→ ASSIGNED TASK
Retype, exactly as they appear below, the lines between the line holding "Colleague: That also" and the line holding "R33→I overlaid on", both ends included.

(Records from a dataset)
☆ ☆ ☆

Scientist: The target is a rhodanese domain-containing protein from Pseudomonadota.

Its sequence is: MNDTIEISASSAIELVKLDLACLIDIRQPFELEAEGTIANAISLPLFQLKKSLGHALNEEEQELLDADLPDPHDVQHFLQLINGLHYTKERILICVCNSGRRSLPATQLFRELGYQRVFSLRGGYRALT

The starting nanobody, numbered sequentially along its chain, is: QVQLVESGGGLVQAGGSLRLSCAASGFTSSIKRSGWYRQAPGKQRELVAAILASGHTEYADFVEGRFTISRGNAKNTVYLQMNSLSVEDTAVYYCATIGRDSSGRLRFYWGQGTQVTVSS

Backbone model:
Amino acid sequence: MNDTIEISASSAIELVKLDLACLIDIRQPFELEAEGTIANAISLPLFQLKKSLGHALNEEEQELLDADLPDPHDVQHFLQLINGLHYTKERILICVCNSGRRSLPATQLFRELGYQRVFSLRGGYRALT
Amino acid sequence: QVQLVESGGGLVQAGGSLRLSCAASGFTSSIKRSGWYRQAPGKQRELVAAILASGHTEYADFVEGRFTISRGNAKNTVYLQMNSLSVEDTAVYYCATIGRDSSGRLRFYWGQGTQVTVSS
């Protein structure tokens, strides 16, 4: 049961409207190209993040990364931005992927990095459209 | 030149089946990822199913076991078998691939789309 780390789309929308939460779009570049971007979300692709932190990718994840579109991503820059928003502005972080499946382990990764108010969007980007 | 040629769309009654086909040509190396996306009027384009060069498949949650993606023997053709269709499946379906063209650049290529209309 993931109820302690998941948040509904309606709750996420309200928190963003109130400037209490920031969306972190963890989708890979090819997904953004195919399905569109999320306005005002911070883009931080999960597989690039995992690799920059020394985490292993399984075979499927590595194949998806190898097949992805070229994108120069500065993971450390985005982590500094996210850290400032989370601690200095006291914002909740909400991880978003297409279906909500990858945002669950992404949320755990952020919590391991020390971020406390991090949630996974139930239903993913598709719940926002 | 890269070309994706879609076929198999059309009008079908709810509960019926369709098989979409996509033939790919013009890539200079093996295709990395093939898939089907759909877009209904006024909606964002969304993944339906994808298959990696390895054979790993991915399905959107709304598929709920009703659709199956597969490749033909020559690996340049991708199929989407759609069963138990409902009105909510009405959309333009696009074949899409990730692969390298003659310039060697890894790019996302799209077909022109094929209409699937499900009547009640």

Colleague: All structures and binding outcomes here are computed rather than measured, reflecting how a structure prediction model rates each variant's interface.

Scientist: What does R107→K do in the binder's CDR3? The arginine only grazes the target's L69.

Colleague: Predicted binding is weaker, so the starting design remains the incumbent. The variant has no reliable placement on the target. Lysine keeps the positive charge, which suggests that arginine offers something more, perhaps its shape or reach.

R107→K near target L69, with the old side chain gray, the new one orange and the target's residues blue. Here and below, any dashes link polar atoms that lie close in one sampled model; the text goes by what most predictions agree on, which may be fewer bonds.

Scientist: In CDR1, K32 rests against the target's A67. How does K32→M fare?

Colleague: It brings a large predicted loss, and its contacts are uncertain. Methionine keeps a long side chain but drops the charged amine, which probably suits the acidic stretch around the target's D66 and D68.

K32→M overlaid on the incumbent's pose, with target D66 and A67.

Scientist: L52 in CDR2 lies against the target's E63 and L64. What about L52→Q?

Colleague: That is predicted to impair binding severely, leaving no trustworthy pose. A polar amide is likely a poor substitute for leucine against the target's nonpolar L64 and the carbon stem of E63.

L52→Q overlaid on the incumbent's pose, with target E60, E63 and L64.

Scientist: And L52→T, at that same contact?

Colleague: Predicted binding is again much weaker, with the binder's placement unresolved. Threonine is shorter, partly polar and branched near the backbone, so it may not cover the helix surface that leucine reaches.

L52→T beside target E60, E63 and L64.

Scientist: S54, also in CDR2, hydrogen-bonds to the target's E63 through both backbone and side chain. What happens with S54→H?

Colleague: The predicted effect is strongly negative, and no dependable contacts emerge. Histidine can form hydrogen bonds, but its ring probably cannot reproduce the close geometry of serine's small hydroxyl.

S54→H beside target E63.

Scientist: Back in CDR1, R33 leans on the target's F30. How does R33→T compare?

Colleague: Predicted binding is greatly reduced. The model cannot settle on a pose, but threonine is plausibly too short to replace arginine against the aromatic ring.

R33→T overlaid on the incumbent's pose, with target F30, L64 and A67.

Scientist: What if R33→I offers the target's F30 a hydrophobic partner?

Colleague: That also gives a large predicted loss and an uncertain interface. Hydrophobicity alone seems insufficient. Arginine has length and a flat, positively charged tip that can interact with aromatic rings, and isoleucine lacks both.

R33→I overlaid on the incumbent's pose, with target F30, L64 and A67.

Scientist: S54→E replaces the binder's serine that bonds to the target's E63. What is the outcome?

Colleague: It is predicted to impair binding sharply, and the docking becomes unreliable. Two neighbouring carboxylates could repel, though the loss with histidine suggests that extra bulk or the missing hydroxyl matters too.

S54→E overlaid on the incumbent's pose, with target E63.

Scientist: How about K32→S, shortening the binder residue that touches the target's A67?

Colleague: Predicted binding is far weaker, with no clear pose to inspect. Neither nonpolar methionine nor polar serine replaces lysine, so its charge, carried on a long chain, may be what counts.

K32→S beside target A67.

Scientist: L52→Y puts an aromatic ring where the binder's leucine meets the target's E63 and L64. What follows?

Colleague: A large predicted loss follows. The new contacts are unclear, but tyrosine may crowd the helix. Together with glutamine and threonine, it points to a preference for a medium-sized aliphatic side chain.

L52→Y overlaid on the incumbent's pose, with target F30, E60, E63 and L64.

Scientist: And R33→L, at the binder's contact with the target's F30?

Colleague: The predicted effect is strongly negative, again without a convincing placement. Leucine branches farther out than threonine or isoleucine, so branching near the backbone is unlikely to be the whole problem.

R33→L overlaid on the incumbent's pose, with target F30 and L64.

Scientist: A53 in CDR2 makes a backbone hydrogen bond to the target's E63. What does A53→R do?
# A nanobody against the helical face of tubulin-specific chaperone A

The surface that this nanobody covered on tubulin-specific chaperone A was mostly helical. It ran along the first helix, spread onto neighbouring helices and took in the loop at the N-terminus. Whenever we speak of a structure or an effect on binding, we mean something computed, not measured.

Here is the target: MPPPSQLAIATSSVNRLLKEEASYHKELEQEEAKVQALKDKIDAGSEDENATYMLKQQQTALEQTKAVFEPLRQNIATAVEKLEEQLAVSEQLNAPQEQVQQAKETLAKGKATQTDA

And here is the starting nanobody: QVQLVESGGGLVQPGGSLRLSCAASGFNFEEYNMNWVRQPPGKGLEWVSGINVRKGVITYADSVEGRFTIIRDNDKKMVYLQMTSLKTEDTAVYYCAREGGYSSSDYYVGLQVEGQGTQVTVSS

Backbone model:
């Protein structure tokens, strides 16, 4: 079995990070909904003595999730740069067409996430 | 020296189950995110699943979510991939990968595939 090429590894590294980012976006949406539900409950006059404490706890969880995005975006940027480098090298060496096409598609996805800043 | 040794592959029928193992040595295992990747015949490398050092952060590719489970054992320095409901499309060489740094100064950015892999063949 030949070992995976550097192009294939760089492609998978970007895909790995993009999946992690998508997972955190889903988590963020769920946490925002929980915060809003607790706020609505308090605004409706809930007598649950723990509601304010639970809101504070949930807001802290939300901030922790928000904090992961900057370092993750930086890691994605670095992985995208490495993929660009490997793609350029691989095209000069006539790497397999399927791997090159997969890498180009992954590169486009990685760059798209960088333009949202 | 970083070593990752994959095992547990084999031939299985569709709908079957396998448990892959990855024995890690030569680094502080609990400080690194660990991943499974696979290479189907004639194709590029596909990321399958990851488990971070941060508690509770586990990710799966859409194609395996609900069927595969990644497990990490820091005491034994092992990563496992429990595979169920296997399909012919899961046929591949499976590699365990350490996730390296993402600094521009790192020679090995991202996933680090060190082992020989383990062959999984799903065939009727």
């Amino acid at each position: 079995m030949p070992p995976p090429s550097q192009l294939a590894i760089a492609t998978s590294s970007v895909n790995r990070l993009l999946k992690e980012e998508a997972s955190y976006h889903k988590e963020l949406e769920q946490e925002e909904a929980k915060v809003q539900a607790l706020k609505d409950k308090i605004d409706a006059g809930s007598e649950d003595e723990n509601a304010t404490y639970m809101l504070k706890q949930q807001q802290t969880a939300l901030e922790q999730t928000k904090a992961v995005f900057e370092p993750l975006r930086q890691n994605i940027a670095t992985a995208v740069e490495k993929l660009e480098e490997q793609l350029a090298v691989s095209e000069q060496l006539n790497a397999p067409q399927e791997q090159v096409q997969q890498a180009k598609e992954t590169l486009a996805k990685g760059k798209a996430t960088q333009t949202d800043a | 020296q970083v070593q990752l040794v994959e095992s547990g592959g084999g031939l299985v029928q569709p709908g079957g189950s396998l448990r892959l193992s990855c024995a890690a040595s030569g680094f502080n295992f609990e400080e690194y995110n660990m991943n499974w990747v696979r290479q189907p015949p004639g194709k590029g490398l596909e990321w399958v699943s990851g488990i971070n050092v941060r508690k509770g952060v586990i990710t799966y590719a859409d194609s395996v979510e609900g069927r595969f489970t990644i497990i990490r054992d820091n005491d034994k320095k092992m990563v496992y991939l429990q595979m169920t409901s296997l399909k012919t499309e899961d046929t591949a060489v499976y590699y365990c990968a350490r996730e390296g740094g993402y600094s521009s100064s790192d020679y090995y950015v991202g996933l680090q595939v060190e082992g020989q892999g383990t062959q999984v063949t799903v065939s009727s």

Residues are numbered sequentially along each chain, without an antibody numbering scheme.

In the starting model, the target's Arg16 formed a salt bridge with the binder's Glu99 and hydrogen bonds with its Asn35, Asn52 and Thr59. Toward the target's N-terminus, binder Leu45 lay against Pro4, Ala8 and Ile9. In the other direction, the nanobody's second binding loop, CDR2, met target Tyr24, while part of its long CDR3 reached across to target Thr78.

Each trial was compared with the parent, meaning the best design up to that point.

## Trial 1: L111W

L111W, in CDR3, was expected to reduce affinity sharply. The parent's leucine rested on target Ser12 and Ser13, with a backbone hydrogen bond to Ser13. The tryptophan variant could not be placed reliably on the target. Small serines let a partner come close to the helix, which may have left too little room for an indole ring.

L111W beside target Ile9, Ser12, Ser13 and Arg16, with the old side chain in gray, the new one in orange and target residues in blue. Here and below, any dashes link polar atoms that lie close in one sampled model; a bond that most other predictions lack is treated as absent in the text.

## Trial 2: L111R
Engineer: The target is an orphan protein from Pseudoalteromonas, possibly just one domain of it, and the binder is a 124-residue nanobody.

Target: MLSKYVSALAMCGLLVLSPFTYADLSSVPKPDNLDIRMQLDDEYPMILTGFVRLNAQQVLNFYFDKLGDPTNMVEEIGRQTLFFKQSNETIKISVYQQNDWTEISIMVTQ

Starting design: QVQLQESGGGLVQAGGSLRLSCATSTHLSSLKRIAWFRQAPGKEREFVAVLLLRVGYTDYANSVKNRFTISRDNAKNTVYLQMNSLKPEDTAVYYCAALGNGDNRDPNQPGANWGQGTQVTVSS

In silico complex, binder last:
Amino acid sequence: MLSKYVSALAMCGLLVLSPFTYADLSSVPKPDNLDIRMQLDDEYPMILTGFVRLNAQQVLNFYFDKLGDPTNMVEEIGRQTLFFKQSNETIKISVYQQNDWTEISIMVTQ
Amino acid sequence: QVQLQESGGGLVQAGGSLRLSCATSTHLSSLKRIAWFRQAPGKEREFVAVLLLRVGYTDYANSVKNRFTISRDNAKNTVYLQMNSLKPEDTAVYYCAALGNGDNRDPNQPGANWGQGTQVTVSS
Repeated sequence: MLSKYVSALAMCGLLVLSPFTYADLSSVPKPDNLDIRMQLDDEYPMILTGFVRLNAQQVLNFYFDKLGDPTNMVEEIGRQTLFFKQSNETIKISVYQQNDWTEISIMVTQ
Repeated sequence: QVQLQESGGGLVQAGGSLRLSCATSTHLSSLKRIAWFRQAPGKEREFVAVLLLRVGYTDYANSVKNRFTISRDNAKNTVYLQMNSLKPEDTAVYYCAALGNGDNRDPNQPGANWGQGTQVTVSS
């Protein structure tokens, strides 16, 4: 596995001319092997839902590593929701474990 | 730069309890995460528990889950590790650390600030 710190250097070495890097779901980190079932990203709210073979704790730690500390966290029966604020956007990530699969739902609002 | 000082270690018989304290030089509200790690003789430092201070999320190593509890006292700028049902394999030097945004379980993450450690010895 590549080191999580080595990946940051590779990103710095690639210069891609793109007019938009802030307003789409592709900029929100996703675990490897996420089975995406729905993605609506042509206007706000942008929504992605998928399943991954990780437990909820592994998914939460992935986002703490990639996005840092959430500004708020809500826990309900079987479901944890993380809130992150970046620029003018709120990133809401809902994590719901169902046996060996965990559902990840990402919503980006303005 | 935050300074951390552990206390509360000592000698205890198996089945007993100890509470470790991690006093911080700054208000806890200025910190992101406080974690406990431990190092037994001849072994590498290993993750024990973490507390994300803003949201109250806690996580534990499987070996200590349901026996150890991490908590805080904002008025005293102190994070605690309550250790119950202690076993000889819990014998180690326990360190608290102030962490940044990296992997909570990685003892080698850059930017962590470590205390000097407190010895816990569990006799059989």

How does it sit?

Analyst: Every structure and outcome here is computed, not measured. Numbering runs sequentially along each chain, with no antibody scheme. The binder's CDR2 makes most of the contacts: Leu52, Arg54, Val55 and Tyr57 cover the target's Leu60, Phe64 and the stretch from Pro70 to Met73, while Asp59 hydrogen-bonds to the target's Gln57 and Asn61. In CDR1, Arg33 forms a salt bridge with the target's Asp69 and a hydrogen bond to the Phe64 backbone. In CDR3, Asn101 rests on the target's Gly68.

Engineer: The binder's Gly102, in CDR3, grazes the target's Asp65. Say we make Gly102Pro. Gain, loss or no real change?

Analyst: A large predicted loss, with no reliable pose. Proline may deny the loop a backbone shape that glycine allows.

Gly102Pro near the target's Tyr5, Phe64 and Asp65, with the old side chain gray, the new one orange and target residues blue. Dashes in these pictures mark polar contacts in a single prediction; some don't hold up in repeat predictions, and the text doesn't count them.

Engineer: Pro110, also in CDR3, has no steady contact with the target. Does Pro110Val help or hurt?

☆ ☆ ☆

→ SOLVED PROBLEM
Colleague: That also gives a large predicted loss and an uncertain interface. Hydrophobicity alone seems insufficient. Arginine has length and a flat, positively charged tip that can interact with aromatic rings, and isoleucine lacks both.

R33→I overlaid on the incumbent's pose, with target F30, L64 and A67.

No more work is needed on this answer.